**Aim of the exercise:** Reproduce only what runs from the line containing "L to E at position 33, overlaid" to the line containing "L to I at position 33, with" in the records below, inclusive. Keep it exact, and keep the pictures out.

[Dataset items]
------------------------

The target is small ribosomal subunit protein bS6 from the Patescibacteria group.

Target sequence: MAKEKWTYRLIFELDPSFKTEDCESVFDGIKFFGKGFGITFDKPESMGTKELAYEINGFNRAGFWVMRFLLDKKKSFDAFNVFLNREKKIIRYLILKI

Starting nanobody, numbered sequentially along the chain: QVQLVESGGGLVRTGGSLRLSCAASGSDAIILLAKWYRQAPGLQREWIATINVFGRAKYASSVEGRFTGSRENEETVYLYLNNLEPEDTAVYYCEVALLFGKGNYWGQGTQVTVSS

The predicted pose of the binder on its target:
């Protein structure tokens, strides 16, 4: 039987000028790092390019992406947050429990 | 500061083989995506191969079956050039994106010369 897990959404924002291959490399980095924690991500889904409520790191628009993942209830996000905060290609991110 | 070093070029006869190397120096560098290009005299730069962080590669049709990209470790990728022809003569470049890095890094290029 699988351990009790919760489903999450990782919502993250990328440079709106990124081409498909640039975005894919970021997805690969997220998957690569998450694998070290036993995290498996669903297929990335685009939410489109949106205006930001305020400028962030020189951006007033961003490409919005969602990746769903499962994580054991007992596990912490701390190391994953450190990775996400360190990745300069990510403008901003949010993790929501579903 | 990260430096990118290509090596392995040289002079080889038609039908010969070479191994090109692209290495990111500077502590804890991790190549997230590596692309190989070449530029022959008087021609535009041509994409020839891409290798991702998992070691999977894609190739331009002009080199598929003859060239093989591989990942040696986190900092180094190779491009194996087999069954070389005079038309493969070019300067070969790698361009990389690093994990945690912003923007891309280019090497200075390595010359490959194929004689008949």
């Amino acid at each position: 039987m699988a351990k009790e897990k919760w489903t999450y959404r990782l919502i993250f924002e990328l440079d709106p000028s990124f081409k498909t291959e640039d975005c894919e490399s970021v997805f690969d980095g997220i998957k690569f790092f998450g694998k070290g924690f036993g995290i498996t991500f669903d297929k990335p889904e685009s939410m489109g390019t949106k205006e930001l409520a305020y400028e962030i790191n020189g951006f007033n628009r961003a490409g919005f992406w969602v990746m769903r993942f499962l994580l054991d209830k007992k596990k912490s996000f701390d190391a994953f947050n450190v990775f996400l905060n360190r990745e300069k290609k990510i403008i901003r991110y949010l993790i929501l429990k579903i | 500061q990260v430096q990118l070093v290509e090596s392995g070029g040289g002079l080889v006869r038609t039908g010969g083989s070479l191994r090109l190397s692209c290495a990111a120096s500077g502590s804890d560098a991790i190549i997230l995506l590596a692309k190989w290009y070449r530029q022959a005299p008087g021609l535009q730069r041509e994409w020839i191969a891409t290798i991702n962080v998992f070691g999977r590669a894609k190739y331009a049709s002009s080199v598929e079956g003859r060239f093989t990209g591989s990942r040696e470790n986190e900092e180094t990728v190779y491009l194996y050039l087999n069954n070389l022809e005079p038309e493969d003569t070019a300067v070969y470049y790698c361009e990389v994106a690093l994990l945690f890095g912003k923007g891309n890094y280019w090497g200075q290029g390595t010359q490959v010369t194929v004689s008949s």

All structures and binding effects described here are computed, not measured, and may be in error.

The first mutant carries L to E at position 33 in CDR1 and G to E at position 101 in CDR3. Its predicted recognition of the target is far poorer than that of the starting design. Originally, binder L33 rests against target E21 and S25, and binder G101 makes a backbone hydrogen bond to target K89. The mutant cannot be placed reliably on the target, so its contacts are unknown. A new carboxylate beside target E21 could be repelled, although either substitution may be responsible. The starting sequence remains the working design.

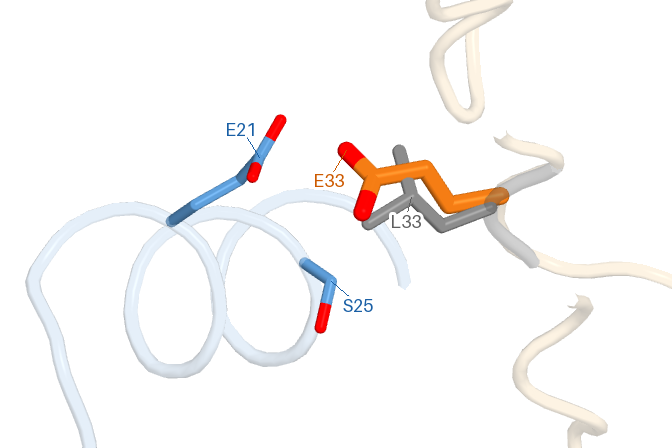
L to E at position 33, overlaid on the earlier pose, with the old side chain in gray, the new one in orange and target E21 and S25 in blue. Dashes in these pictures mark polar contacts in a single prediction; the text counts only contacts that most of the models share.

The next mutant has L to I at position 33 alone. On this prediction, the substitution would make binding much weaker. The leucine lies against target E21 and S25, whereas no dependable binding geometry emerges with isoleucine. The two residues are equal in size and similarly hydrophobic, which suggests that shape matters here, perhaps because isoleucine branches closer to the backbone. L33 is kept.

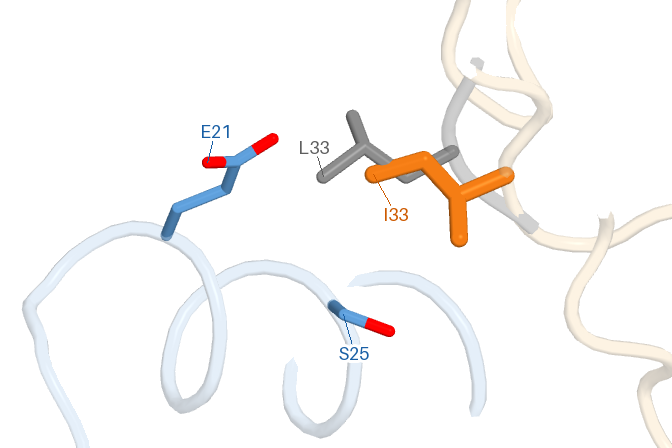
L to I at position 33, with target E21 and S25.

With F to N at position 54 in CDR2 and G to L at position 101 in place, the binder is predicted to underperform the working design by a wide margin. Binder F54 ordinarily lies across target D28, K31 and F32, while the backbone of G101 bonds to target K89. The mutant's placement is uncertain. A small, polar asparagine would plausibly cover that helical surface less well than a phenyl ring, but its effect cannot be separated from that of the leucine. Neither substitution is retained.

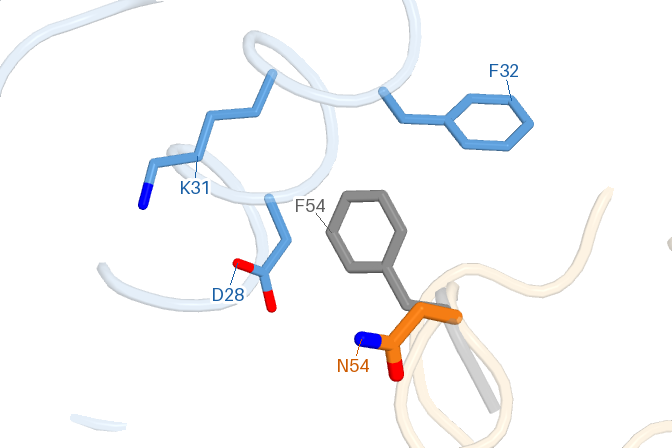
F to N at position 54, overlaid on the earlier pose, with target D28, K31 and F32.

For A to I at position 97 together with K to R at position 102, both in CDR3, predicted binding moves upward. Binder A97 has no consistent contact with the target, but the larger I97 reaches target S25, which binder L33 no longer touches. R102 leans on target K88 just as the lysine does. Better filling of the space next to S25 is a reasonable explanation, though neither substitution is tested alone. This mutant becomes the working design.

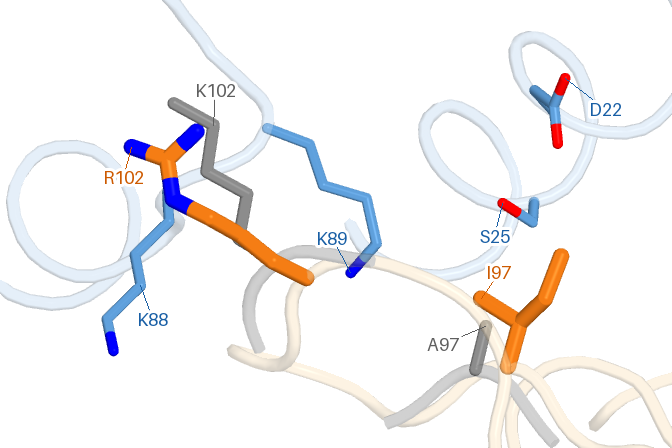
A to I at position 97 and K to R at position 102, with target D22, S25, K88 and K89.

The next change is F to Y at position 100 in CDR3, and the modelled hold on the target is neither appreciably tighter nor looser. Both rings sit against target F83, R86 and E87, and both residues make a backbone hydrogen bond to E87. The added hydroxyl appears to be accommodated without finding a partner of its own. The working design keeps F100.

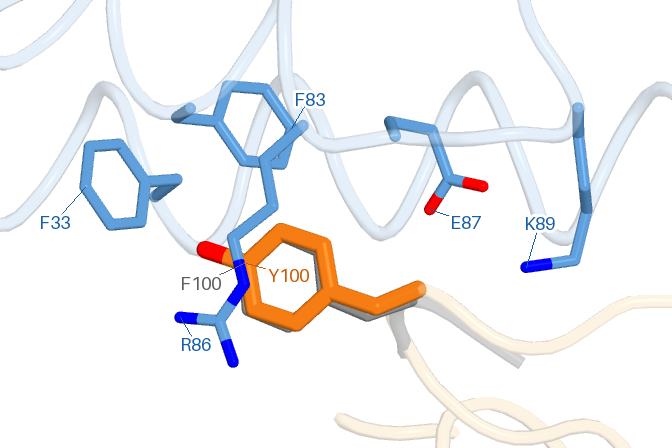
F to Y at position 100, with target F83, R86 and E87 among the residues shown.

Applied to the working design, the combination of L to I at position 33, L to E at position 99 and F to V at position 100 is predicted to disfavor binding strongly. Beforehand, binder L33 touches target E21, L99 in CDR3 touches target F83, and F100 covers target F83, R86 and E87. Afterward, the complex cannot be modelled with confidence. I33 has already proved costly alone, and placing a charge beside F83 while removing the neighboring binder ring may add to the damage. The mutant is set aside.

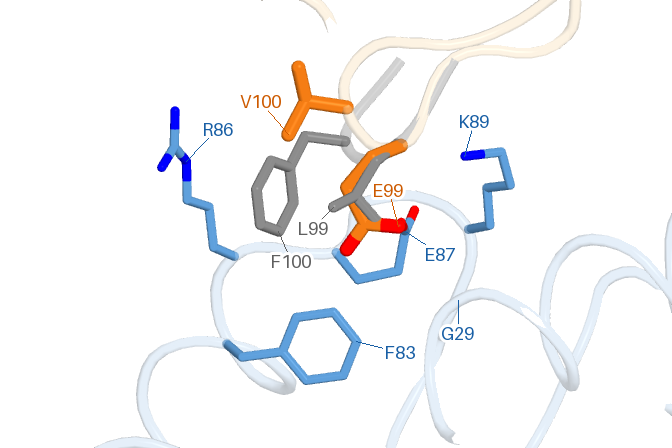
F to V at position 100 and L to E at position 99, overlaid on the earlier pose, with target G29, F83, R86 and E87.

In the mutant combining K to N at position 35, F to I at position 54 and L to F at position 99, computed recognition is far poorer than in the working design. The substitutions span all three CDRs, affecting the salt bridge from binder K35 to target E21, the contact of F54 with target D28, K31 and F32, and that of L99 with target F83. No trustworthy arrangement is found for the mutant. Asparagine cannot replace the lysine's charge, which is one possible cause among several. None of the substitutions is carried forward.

------------------------

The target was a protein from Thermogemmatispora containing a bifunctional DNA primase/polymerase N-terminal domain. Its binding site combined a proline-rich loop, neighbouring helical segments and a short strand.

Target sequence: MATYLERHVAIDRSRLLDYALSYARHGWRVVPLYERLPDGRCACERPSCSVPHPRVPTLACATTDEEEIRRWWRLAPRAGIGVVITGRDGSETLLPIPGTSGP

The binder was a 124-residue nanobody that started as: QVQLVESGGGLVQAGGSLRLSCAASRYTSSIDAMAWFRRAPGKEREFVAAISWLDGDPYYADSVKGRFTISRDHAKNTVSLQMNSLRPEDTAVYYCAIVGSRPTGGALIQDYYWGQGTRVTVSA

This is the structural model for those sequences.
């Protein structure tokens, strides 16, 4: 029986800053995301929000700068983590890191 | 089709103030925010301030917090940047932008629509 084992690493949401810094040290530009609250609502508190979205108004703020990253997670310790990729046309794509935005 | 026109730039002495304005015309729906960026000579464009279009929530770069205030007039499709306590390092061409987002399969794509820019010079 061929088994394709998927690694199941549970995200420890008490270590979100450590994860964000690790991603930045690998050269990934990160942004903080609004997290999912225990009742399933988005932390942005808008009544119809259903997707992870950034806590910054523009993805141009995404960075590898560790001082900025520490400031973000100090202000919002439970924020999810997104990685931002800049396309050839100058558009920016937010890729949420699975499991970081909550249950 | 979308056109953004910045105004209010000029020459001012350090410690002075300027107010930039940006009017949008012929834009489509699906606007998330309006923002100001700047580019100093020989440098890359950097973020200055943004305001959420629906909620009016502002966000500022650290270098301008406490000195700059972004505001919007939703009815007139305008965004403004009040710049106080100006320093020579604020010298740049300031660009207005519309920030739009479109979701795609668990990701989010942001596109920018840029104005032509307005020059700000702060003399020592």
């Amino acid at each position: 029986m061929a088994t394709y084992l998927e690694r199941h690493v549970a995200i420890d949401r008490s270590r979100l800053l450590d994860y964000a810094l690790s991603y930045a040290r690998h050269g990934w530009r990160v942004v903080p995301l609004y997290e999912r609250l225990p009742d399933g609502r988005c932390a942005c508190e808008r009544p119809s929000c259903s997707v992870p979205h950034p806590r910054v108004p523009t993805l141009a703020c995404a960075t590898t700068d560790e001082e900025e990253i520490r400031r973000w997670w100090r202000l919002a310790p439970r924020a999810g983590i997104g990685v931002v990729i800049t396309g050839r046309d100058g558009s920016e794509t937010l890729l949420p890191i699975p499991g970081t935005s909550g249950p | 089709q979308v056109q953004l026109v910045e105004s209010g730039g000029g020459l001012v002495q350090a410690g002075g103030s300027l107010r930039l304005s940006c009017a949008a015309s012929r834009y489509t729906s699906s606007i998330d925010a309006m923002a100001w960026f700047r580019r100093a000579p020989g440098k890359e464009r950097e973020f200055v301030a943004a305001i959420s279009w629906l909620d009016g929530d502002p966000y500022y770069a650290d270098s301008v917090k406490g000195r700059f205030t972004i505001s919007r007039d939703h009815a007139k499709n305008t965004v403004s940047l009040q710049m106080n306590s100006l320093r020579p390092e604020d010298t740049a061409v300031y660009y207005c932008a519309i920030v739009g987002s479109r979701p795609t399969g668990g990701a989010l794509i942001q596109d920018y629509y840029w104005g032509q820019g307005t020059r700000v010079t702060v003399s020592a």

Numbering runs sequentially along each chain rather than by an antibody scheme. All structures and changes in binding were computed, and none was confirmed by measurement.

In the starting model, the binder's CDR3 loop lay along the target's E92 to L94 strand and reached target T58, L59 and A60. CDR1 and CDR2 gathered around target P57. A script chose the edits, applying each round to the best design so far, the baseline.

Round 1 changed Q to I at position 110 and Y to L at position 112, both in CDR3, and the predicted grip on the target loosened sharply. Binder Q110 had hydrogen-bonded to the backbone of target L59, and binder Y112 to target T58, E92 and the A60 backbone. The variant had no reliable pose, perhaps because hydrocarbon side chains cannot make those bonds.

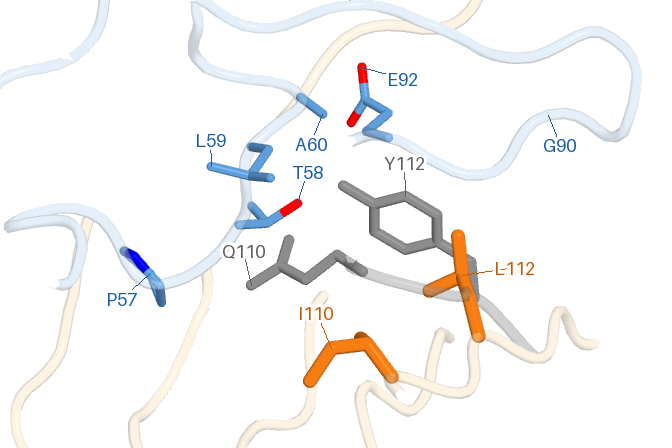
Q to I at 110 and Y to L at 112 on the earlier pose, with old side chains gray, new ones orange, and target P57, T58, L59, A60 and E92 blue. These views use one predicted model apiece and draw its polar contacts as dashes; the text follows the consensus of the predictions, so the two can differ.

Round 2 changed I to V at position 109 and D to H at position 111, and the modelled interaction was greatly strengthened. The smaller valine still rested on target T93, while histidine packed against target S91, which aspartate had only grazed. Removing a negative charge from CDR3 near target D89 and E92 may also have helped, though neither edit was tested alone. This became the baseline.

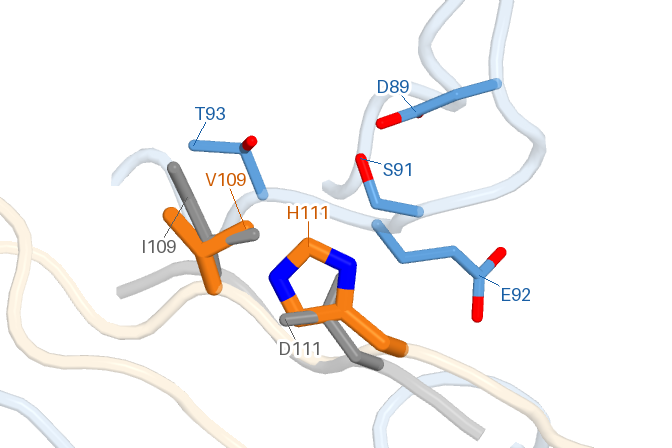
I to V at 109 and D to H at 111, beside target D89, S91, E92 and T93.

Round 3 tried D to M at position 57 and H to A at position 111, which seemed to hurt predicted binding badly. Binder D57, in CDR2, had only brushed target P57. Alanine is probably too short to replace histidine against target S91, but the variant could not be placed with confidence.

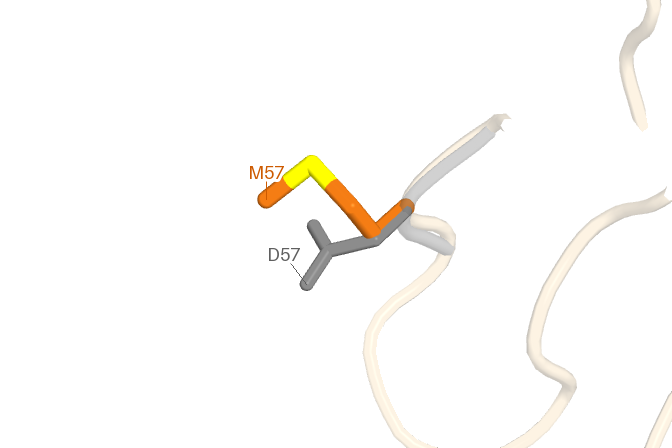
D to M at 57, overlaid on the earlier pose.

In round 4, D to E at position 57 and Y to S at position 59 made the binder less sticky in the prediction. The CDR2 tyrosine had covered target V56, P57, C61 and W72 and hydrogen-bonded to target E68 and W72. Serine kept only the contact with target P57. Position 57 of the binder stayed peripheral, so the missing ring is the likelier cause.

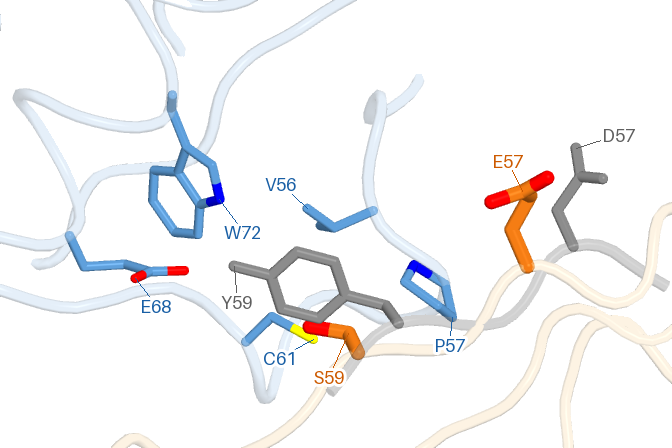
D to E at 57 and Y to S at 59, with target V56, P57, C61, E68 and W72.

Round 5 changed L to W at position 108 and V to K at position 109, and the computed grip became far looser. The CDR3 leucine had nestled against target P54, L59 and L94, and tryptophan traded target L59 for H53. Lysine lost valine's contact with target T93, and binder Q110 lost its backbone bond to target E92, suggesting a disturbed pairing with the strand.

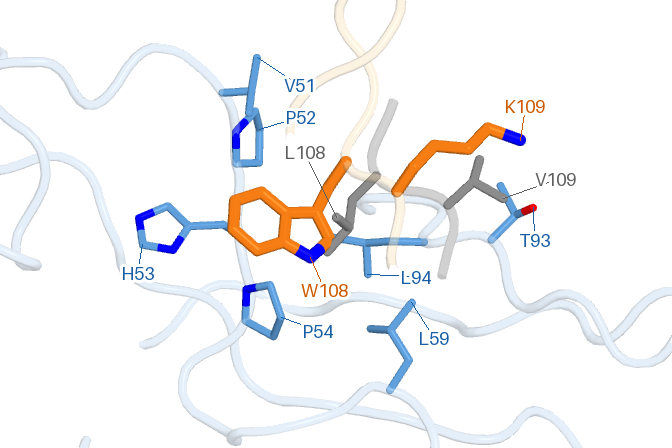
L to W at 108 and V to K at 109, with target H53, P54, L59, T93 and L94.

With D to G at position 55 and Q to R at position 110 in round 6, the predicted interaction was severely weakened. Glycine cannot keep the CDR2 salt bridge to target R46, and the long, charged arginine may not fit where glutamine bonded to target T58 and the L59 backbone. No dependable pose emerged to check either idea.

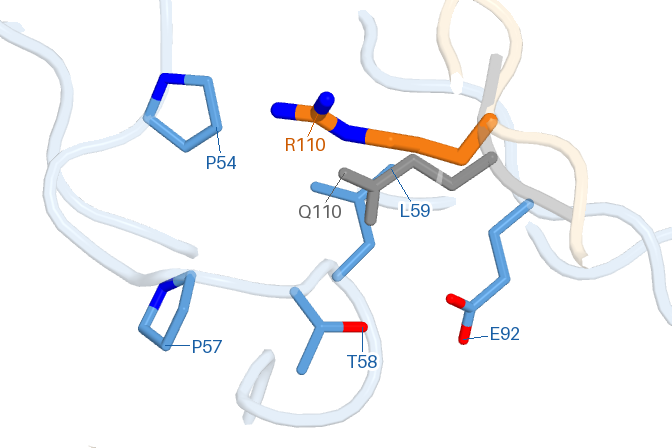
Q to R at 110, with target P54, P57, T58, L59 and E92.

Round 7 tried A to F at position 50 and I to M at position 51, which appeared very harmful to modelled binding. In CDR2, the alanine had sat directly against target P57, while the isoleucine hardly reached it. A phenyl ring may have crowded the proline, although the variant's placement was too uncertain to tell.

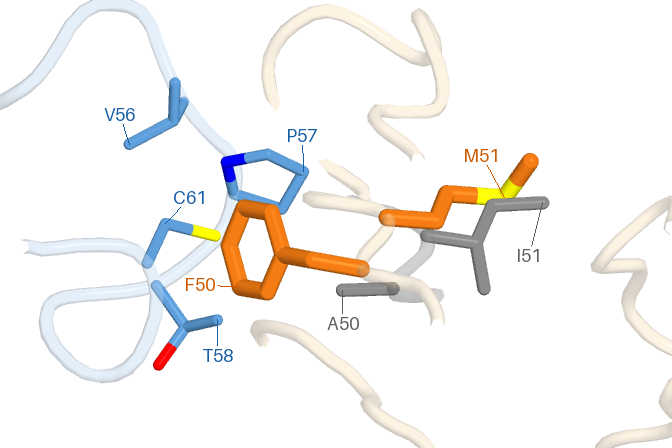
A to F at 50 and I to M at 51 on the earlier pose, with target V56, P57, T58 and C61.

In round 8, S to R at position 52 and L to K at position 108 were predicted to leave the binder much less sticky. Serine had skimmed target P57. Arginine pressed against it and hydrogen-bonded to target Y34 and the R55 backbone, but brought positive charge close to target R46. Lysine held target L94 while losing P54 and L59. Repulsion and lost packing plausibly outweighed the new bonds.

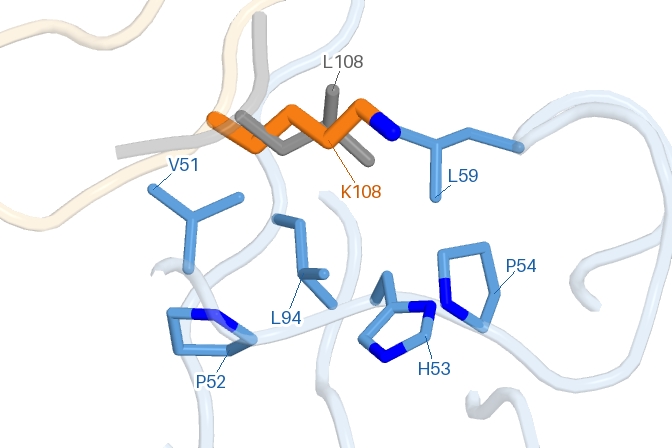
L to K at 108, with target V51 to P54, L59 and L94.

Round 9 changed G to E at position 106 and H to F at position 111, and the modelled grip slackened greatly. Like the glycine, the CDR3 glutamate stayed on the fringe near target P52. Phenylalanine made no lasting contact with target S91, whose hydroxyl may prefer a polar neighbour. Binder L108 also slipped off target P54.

------------------------

**Solution to the problem:**
L to E at position 33, overlaid on the earlier pose, with the old side chain in gray, the new one in orange and target E21 and S25 in blue. Dashes in these pictures mark polar contacts in a single prediction; the text counts only contacts that most of the models share.

The next mutant has L to I at position 33 alone. On this prediction, the substitution would make binding much weaker. The leucine lies against target E21 and S25, whereas no dependable binding geometry emerges with isoleucine. The two residues are equal in size and similarly hydrophobic, which suggests that shape matters here, perhaps because isoleucine branches closer to the backbone. L33 is kept.

L to I at position 33, with target E21 and S25.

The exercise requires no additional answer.